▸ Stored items
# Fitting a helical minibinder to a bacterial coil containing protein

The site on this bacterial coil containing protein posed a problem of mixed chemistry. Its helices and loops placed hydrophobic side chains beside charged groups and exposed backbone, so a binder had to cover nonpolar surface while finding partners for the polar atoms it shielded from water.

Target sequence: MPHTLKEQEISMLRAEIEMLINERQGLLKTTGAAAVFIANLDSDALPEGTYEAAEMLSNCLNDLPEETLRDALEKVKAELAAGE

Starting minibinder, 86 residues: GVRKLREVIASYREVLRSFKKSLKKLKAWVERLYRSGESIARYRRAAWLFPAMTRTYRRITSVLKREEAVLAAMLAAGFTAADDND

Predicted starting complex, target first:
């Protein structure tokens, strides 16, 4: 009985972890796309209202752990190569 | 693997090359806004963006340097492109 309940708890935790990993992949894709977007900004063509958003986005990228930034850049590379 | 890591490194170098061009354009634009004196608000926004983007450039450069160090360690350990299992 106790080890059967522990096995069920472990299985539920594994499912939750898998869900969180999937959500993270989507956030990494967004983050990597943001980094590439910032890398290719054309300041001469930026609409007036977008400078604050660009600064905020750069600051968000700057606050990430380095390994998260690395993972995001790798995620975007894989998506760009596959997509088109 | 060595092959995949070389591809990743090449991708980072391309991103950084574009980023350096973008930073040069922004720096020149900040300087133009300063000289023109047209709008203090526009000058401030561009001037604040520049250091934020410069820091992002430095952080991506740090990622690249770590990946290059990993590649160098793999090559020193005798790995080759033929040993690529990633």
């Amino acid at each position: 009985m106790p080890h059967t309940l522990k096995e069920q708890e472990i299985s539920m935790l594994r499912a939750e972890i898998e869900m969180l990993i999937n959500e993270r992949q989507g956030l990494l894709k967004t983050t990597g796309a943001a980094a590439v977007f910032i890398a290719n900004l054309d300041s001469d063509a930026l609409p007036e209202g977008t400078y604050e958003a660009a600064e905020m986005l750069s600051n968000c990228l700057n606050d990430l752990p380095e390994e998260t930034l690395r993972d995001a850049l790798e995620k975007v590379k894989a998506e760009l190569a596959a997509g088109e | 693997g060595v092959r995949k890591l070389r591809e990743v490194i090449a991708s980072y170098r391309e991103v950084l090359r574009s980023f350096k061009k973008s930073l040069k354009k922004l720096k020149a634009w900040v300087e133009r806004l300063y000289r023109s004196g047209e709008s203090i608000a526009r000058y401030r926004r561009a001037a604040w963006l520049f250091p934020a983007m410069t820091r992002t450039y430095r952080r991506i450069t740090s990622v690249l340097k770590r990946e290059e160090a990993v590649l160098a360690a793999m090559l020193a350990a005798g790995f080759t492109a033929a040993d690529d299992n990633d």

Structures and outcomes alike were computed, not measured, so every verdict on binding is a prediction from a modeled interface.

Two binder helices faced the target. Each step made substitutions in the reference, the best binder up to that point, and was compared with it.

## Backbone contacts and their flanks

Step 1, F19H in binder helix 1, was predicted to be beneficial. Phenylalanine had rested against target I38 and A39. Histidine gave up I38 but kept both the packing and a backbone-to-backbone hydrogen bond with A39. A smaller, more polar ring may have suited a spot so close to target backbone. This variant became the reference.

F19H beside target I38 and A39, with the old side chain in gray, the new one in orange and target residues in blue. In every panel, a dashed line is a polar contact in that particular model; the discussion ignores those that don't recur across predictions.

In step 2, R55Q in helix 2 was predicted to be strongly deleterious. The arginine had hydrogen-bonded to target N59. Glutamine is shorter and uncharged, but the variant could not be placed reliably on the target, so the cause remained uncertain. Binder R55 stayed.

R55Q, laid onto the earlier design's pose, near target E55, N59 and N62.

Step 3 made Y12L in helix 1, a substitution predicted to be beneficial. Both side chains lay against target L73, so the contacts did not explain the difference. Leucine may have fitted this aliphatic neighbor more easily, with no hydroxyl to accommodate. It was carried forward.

* * *

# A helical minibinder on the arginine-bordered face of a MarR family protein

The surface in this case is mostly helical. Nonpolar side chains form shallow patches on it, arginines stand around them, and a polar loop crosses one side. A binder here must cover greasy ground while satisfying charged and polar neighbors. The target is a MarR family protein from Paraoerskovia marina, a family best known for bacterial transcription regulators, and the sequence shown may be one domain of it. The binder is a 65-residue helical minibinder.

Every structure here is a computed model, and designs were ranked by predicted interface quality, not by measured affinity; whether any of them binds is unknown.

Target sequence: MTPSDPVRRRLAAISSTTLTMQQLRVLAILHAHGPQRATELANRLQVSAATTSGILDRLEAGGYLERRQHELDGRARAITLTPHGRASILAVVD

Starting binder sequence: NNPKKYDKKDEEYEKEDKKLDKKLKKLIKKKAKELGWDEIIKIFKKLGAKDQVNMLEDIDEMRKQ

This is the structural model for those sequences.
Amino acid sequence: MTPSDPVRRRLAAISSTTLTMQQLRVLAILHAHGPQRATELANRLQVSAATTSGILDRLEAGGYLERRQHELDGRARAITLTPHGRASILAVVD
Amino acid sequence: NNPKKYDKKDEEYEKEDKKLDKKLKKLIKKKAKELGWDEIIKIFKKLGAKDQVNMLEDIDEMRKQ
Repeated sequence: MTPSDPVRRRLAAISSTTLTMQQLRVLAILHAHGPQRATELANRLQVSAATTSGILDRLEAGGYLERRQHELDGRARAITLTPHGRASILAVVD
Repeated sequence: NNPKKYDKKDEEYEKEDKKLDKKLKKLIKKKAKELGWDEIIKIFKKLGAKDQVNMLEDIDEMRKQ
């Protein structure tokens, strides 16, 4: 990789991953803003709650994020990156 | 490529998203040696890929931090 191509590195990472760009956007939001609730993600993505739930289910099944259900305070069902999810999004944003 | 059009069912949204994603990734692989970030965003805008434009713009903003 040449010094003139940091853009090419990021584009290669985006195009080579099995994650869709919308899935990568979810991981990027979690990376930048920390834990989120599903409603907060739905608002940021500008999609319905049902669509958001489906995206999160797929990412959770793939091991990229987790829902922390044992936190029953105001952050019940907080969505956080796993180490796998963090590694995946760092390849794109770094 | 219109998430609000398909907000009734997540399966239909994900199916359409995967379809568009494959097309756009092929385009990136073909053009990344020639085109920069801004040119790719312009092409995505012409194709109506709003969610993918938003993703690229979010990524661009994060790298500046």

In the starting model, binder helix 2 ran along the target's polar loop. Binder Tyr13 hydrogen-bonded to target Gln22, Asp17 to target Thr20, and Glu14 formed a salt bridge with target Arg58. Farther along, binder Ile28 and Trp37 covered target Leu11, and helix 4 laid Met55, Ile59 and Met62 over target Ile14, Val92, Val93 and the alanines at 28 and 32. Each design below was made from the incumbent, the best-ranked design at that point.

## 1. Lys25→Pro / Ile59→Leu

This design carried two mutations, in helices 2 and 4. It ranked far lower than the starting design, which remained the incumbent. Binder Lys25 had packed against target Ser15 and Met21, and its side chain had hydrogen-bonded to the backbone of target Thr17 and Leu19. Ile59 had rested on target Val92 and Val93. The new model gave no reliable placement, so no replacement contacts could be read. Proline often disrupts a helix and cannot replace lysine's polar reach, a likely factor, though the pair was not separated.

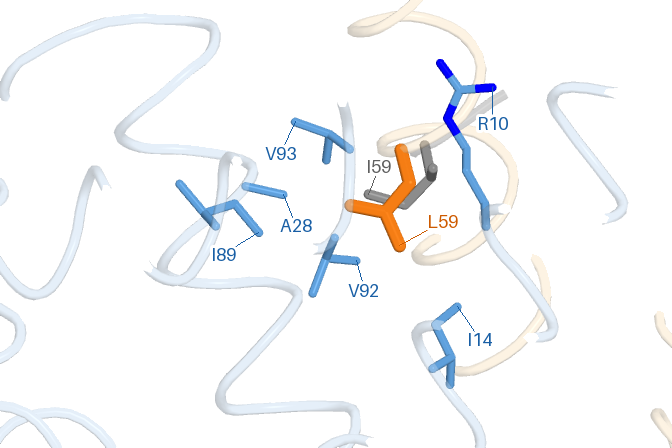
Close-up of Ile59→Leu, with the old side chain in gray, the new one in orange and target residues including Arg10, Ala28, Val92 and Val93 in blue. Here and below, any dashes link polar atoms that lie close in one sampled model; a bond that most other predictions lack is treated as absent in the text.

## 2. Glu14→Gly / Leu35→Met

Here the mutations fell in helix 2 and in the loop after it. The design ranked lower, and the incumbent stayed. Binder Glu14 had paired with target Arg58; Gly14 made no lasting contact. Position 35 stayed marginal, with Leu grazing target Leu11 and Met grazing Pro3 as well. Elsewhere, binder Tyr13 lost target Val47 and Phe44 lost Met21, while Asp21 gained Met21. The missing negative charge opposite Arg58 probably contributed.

▸ Aim of the task
Write out, from the lines above, only those from the line with "Close-up of Ile59→Leu, with" to the line with "Here the mutations", exactly as given, including the first and the last.

▸ Solution to the exercise
Close-up of Ile59→Leu, with the old side chain in gray, the new one in orange and target residues including Arg10, Ala28, Val92 and Val93 in blue. Here and below, any dashes link polar atoms that lie close in one sampled model; a bond that most other predictions lack is treated as absent in the text.

## 2. Glu14→Gly / Leu35→Met

Here the mutations fell in helix 2 and in the loop after it. The design ranked lower, and the incumbent stayed. Binder Glu14 had paired with target Arg58; Gly14 made no lasting contact. Position 35 stayed marginal, with Leu grazing target Leu11 and Met grazing Pro3 as well. Elsewhere, binder Tyr13 lost target Val47 and Phe44 lost Met21, while Asp21 gained Met21. The missing negative charge opposite Arg58 probably contributed.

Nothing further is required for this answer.